Give ye ear - In this verse the prophet introduces an important and striking illustration drawn from the science of agriculture. It is connected with the preceding part of the chapter, and is designed to show the propriety of what the prophet had said by an appeal to what they all observed in the cultivation of their lands. The previous discourse consists mainly of reproofs and of threatenings of punishment on God’s people for their profane contempt of the messengers of God. He had threatened to destroy their nation, and so remove them for a time to a distant land. This the prophet had himself said Isaiah 28:21 was his ‘strange work.’ To vindicate this and to show the propriety “of God’s adopting every measure, and of not always pursuing the same course in regard to his people,” he draws an illustration from the farmer. He is not always doing the same thing. He adopts different methods to secure a harvest.

He adapts his plans to the soil and to the kind of grain; avails himself of the best methods of preparing the ground, sowing the seed, collecting the harvest, and of separating the grain from the chaff. He does not always plow; nor always sow; nor always thresh. He does not deal with all kinds of land and grain in the same way. Some land he plows in one mode, and some in another; and in like manner, some grain he threshes in one mode, and some in another - adapting his measures to the nature of the soil, and of the grain. Some grain he beats out with a flail; some he bruises; but yet he will be careful not to break the kernel, or destroy it in threshing it. However severe may appear to be his blows, yet his object is not to crush and destroy it Isaiah 28:28, but it is to remove it from the chaff, and to save it. In all this he acts the part of wisdom, for God has taught him what to do Isaiah 28:26, Isaiah 28:29. So, says the prophet, God will not deal with all of his people in the same manner, nor with them always in the same mode. He will vary his measures as a farmer does. When mild and gentle measures will do, he will adopt them. When severe measures are necessary, he will resort to them. His object is not to destroy his people, anymore than the object of the farmer in threshing is to destroy his grain. The general dedicate the propriety of God’s engaging in what the prophet calls his ‘strange act,’ and ‘strange work,’ in punishing his people. The allegory is one of great beauty, and its pertinency and keeping are maintained throughout; and it furnishes a most important practical lesson in regard to the mode in which God deals with his people.
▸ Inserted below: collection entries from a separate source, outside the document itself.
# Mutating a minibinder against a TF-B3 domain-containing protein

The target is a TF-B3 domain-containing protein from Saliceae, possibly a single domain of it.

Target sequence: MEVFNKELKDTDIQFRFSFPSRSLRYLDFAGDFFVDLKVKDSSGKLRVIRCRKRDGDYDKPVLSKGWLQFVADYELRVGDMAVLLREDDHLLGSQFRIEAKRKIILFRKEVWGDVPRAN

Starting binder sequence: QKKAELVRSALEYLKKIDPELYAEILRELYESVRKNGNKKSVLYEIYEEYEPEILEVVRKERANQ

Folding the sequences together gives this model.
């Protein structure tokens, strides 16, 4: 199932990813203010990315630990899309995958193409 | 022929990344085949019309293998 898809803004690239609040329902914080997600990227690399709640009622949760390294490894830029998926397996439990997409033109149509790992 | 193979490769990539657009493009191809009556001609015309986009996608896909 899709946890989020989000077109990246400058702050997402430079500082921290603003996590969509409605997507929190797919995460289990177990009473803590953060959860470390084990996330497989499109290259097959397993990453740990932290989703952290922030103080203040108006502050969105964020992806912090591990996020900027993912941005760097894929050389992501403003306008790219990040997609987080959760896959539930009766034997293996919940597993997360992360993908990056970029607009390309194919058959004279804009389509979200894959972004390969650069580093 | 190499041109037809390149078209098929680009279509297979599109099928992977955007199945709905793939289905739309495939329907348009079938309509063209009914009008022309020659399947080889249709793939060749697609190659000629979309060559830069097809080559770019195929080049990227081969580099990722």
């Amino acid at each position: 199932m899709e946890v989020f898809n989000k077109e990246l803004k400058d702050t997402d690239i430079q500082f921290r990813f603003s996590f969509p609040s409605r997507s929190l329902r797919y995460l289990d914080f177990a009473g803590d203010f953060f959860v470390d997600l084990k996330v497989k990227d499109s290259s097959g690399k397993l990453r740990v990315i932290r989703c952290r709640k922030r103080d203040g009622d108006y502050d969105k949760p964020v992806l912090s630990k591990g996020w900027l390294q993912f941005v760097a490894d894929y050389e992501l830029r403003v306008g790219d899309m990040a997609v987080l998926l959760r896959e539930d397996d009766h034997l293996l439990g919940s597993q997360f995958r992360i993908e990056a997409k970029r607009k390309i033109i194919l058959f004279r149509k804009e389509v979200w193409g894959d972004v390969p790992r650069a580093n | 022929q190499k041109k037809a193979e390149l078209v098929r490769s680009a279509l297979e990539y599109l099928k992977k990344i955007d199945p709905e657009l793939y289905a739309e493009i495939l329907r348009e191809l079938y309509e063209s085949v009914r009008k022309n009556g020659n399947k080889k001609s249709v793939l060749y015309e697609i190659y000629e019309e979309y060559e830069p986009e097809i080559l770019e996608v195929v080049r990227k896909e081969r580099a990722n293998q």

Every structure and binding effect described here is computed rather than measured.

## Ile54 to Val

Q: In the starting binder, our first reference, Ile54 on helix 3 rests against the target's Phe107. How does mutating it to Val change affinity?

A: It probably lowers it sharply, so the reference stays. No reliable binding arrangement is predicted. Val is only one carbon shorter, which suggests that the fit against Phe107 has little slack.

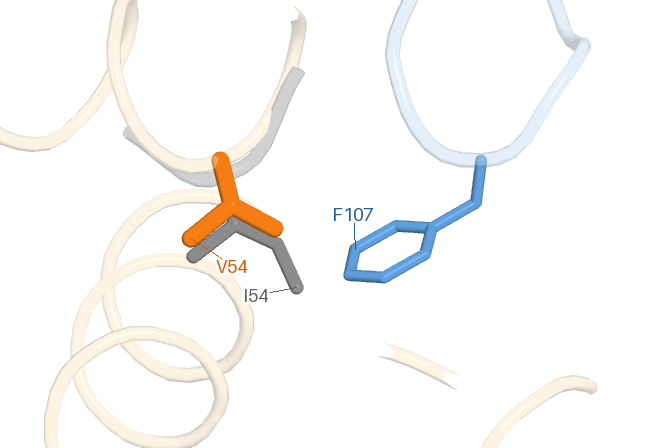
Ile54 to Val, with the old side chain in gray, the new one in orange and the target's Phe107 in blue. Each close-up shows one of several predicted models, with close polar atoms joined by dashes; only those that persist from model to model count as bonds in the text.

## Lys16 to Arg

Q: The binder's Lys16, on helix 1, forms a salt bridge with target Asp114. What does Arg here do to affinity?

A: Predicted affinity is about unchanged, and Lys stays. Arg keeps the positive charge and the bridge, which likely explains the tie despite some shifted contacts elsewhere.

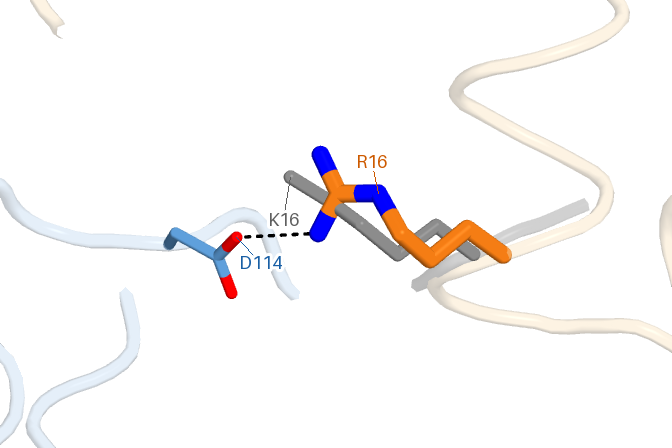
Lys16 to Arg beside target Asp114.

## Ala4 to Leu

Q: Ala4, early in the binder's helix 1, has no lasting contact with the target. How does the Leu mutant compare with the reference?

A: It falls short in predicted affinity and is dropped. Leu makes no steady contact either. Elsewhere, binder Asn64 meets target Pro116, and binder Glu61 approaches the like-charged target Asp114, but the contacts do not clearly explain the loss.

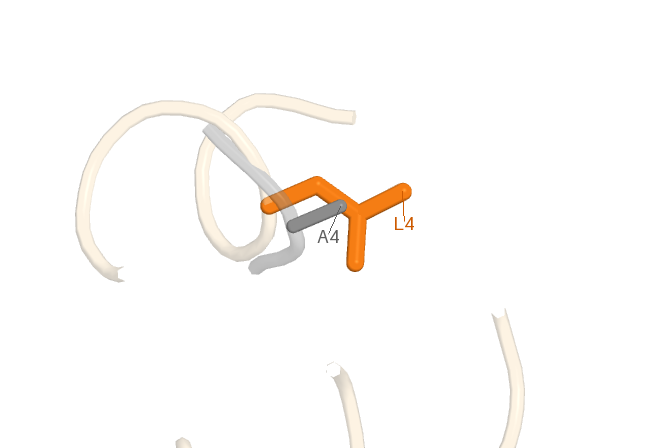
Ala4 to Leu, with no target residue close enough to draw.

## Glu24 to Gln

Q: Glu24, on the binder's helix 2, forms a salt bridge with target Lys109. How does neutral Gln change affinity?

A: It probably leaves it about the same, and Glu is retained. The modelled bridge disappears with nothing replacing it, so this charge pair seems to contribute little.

Clarke's Notes on the Bible

Verse Isaiah 28:23. Give ye ear, and hear my voice - "Listen ye, and hear my voice"] The foregoing discourse, consisting of severe reproofs, and threatenings of dreadful judgments impending on the Jews for their vices, and their profane contempt of God's warnings by his messengers, the prophet concludes with an explanation and defence of God's method of dealing with his people in an elegant parable or allegory; in which he employs a variety of images, all taken from the science of agriculture. As the husbandman uses various methods in preparing his land, and adapting it to the several kinds of seeds to be sown, with a due observation of times and seasons; and when he hath gathered in his harvest, employs methods as various in separating the corn from the straw and the chaff by different instruments, according to the nature of the different sorts of grain; so God, with unerring wisdom, and with strict justice, instructs, admonishes, and corrects his people; chastises and punishes them in various ways, as the exigence of the case requires; now more moderately, now more severely; always tempering justice with mercy; in order to reclaim the wicked, to improve the good, and, finally, to separate the one from the other.